▶ **Exercise details**: Print only the lines below from the one with "Tutor: Predicted affinity is far" to the one with "Student: Round 8", both included, exactly as they stand. Leave pictures out.

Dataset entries
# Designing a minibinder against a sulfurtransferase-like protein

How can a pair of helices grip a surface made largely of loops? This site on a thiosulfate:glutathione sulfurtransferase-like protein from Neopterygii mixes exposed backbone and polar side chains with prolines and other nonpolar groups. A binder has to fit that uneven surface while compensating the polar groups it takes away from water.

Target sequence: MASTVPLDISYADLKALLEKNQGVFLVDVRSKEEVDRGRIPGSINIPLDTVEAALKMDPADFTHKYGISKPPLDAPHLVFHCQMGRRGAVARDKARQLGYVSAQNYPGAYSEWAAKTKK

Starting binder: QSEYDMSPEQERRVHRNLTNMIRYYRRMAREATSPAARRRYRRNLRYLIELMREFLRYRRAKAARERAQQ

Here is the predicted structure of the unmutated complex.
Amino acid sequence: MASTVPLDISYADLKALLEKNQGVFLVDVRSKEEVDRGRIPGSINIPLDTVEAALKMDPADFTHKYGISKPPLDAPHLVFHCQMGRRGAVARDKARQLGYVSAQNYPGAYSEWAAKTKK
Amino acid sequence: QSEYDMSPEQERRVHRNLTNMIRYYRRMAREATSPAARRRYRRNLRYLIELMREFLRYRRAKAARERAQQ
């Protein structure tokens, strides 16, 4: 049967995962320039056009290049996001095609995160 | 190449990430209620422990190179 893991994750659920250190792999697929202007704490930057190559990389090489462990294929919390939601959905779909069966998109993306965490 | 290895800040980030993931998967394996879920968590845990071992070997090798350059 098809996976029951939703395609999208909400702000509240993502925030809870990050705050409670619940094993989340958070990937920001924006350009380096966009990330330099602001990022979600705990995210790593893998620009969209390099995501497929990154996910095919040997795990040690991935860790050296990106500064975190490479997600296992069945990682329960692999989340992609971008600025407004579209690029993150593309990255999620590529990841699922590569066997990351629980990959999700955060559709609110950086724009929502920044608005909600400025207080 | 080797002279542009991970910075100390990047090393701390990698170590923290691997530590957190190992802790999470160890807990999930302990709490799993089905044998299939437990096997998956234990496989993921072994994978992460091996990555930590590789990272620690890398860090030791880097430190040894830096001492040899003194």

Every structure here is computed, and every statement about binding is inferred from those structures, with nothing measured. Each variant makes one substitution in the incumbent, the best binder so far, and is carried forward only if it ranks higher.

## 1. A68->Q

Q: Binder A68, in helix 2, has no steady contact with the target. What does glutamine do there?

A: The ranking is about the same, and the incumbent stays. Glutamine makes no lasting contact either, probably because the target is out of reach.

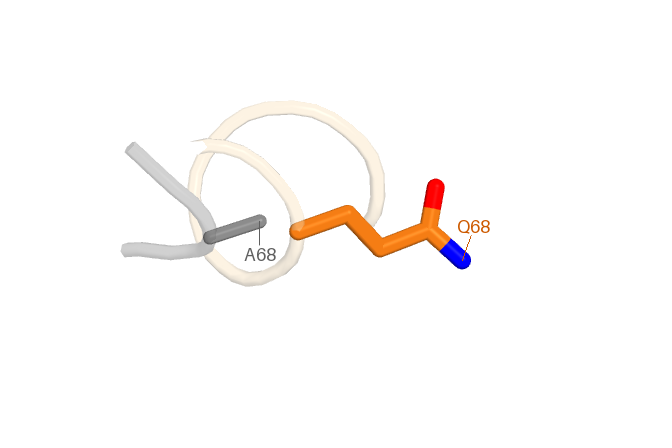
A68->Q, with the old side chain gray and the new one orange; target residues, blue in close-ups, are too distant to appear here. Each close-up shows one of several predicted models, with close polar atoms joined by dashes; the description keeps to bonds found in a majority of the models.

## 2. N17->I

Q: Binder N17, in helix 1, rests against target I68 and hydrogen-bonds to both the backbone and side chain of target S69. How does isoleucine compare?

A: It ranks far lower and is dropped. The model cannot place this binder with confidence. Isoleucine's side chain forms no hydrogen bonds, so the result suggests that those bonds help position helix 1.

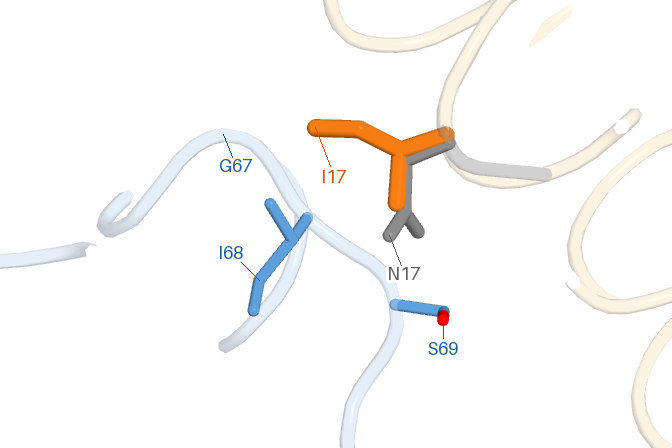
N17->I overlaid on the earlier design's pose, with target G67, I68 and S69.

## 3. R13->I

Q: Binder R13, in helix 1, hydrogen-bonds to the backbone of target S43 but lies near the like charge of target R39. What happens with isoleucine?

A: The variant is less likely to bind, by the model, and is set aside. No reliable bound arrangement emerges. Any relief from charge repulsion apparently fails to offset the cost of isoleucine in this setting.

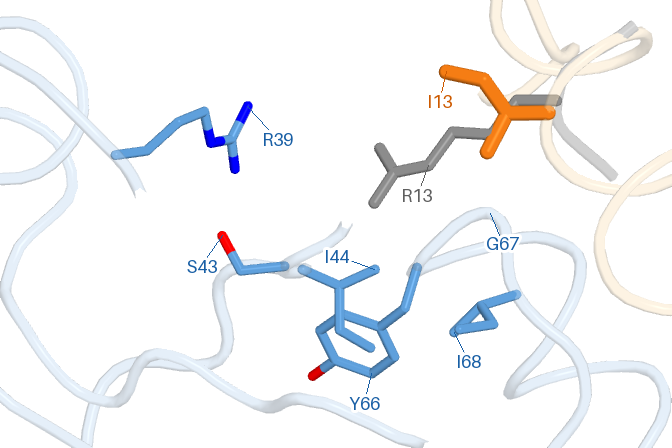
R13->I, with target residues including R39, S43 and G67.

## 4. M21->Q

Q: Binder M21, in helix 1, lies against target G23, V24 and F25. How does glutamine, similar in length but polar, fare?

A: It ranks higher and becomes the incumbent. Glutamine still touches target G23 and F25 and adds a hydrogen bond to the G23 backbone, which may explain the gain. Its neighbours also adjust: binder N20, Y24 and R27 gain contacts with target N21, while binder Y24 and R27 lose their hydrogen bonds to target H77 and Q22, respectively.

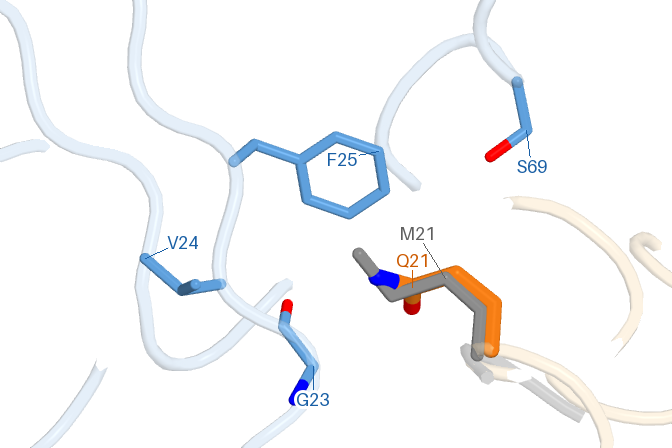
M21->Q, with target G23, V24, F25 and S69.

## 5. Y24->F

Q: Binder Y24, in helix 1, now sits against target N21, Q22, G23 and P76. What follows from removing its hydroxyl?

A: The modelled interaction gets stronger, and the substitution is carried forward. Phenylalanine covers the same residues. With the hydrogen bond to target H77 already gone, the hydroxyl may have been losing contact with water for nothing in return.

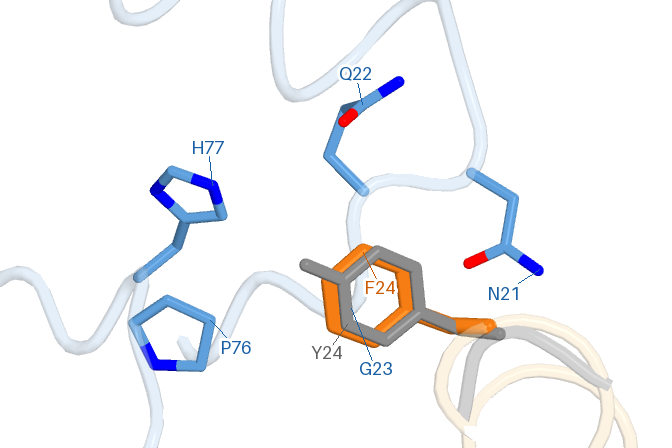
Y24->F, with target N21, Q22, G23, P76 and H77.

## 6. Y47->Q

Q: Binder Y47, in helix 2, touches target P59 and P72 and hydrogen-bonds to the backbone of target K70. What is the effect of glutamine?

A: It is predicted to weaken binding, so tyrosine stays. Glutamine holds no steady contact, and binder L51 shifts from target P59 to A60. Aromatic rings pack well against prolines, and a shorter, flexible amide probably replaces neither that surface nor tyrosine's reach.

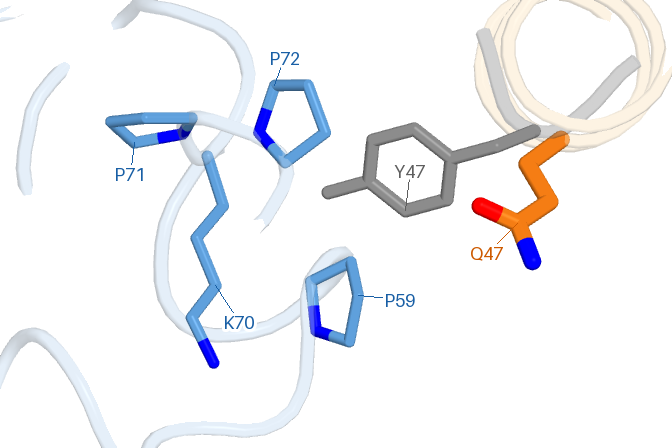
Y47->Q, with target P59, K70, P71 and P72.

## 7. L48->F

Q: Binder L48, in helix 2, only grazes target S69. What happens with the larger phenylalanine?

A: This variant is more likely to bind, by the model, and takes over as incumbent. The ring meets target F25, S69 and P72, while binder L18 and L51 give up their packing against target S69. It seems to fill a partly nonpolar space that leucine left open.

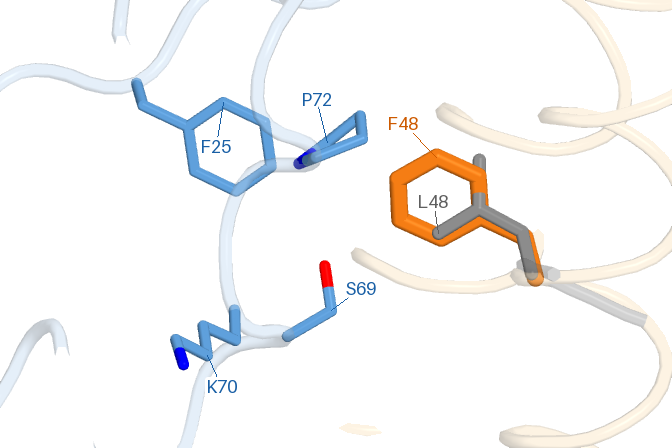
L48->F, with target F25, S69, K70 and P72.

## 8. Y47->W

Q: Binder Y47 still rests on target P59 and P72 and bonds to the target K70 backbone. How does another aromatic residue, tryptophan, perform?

==

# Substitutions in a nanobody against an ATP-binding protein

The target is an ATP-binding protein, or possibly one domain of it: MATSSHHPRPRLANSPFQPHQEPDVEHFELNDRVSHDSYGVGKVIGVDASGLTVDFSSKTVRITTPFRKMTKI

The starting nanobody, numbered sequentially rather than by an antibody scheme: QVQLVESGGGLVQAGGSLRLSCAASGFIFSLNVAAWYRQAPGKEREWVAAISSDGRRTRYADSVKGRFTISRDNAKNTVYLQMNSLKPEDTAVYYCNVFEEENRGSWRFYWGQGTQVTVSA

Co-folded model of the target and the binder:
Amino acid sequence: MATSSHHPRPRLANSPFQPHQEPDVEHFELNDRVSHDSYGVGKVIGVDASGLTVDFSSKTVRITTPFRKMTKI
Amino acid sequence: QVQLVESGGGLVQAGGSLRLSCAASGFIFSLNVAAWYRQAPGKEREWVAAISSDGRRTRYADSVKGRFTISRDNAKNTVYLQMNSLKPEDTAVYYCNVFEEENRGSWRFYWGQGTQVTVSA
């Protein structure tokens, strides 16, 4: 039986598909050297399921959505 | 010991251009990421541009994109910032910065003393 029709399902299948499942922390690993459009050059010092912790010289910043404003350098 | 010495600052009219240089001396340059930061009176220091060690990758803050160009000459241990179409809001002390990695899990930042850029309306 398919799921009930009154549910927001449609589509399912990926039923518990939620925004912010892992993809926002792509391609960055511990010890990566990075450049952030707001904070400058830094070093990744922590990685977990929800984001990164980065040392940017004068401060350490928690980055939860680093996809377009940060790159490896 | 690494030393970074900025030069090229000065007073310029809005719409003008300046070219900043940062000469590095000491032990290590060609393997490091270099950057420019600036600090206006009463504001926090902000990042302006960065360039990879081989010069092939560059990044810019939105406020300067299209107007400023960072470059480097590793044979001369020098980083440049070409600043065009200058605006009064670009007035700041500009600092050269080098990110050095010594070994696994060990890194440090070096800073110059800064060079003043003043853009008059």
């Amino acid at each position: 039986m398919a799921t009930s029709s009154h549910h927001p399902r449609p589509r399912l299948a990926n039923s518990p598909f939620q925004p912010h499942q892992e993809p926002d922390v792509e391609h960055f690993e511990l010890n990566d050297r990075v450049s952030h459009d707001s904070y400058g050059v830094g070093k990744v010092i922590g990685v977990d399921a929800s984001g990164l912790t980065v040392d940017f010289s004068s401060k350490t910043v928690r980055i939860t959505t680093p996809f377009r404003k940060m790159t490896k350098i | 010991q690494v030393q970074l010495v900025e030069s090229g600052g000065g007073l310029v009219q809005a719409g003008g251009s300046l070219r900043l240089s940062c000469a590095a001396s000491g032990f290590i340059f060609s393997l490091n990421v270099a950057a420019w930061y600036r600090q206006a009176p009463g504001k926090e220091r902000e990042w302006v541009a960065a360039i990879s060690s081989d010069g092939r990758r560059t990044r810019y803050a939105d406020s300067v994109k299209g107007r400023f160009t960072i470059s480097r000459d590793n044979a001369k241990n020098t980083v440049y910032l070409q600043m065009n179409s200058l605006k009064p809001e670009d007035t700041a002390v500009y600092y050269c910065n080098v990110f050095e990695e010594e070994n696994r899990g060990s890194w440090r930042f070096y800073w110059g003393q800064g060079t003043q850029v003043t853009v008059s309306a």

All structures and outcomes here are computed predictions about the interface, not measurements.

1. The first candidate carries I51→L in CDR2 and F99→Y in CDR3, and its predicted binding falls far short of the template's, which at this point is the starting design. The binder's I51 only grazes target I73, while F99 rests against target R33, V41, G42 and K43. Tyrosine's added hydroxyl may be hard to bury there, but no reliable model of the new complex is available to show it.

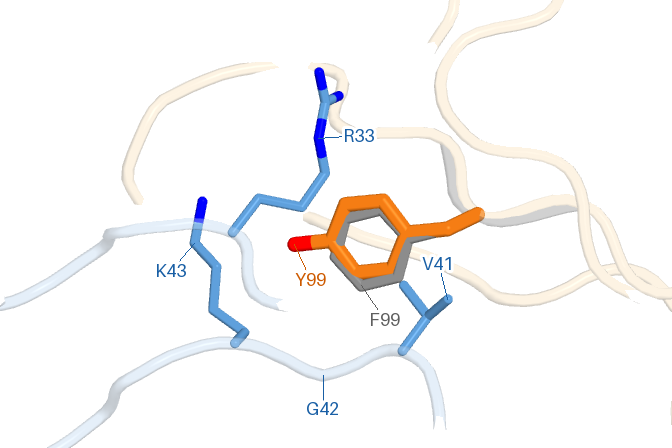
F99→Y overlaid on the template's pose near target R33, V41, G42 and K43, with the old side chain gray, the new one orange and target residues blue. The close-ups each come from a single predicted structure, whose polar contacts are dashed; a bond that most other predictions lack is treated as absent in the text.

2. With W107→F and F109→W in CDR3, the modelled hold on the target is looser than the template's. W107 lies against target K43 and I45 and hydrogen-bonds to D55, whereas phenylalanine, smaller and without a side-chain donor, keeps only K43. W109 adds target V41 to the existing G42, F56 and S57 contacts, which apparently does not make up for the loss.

...

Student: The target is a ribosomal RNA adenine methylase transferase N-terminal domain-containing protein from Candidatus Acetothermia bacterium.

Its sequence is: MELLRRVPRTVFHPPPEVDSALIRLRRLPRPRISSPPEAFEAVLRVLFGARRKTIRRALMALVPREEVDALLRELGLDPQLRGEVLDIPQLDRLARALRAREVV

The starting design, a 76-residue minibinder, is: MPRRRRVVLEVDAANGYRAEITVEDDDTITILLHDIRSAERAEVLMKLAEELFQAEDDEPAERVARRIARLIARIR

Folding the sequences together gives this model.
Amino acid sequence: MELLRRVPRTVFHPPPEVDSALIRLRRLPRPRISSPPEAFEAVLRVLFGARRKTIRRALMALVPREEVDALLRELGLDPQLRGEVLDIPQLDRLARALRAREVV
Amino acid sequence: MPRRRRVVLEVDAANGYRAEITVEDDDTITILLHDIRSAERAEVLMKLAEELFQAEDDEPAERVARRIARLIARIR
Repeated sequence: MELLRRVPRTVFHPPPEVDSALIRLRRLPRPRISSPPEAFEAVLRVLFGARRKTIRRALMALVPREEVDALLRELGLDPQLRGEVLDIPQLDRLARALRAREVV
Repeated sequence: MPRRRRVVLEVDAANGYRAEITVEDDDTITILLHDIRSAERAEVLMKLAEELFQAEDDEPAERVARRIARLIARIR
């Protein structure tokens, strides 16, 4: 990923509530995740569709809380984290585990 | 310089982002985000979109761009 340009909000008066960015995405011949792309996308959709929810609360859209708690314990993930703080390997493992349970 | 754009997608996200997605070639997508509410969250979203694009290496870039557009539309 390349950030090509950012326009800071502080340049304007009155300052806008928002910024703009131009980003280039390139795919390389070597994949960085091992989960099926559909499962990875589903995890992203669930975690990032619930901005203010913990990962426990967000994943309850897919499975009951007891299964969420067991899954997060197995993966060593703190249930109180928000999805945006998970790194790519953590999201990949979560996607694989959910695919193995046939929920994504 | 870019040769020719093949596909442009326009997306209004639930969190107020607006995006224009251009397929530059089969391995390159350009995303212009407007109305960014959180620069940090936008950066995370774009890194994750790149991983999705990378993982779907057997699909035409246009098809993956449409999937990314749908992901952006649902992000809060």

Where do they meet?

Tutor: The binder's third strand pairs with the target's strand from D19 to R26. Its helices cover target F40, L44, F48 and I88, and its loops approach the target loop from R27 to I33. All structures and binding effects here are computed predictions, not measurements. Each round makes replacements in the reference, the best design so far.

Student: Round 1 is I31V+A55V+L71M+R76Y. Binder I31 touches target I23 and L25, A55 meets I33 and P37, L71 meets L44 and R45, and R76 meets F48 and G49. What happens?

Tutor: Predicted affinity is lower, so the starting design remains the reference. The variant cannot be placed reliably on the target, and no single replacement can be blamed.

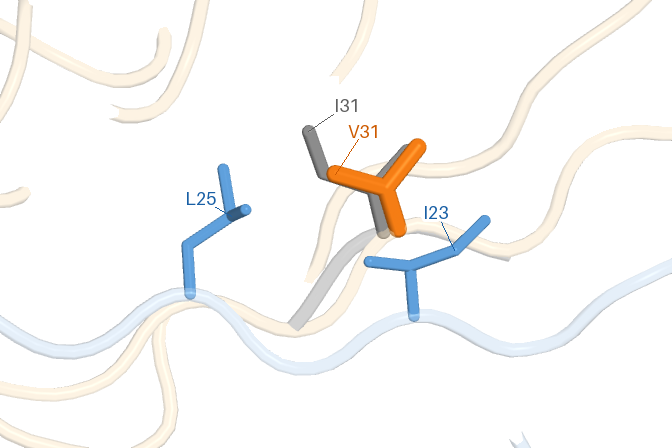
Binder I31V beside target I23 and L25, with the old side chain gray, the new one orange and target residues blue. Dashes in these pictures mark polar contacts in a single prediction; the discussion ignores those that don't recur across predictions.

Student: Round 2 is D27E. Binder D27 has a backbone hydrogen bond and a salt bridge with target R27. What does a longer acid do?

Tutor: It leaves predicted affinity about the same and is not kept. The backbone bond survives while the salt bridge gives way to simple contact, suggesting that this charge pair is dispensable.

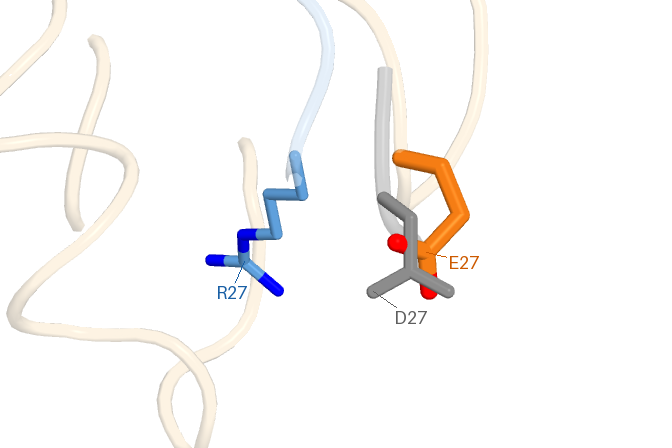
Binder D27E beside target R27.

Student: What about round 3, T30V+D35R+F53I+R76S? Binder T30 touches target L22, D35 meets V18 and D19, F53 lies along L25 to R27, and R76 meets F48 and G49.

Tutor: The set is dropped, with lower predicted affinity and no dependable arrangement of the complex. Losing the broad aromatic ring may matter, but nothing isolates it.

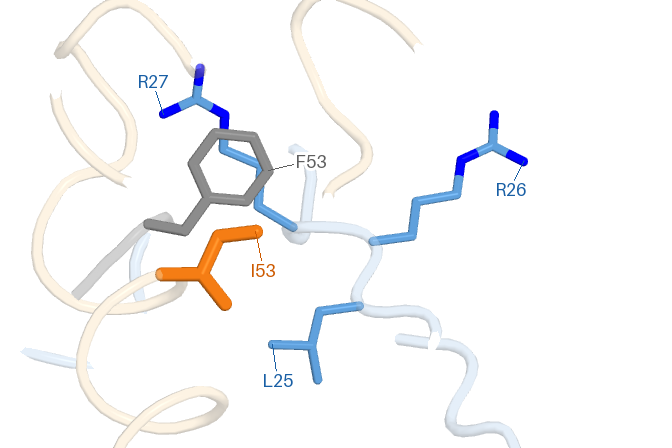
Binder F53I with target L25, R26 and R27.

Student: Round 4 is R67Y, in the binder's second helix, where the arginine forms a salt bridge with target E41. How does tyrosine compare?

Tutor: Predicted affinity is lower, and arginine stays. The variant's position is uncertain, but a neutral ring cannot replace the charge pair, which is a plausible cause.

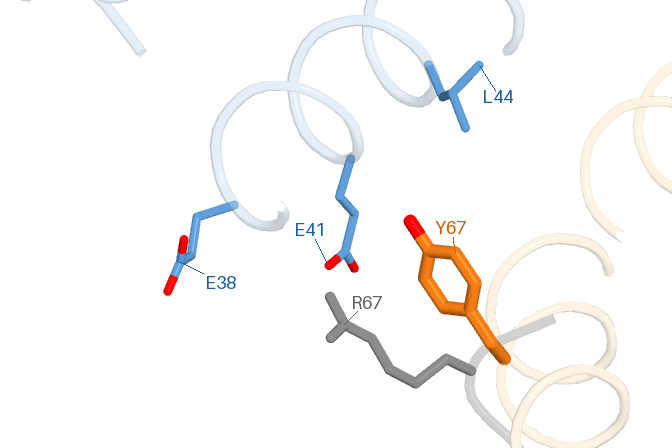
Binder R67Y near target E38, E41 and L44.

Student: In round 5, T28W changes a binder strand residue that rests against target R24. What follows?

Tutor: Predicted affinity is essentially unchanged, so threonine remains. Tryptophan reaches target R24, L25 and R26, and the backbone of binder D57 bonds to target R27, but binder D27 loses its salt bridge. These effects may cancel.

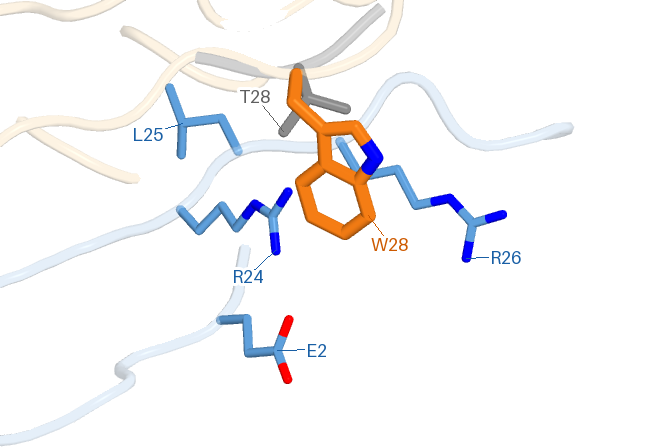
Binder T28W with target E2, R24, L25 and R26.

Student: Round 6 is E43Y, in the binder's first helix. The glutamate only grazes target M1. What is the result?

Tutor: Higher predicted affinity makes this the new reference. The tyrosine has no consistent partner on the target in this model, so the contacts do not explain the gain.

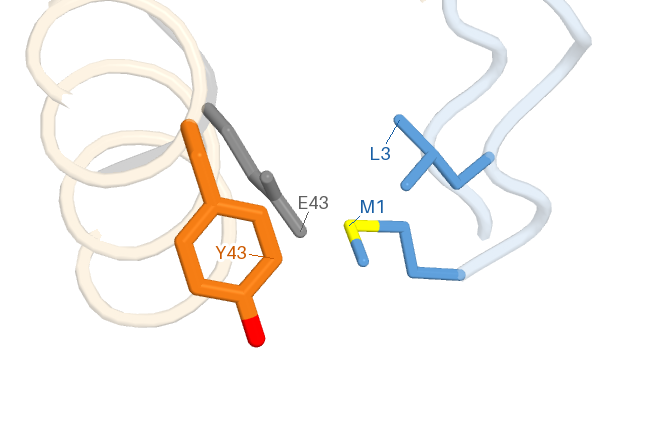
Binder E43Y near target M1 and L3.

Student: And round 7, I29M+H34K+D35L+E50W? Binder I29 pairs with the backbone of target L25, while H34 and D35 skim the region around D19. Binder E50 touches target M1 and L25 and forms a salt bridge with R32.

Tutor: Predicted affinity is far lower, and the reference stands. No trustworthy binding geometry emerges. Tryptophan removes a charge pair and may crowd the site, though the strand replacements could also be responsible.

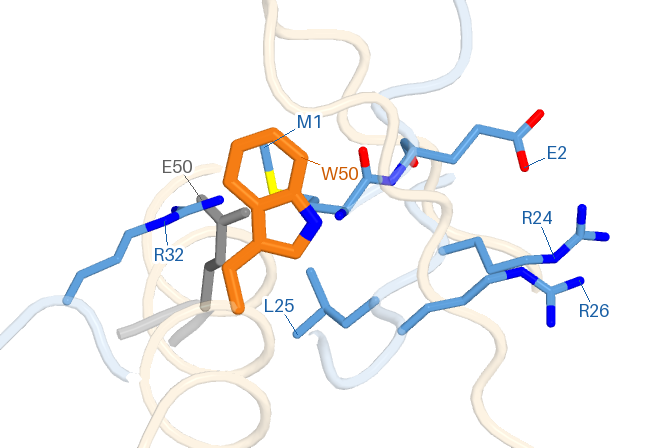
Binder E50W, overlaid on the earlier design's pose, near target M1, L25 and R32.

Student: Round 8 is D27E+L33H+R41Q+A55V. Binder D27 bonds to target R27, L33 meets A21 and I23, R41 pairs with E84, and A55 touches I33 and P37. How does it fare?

▶ **Answer to the exercise**:
Tutor: Predicted affinity is far lower, and the reference stands. No trustworthy binding geometry emerges. Tryptophan removes a charge pair and may crowd the site, though the strand replacements could also be responsible.

Binder E50W, overlaid on the earlier design's pose, near target M1, L25 and R32.

Student: Round 8 is D27E+L33H+R41Q+A55V. Binder D27 bonds to target R27, L33 meets A21 and I23, R41 pairs with E84, and A55 touches I33 and P37. How does it fare?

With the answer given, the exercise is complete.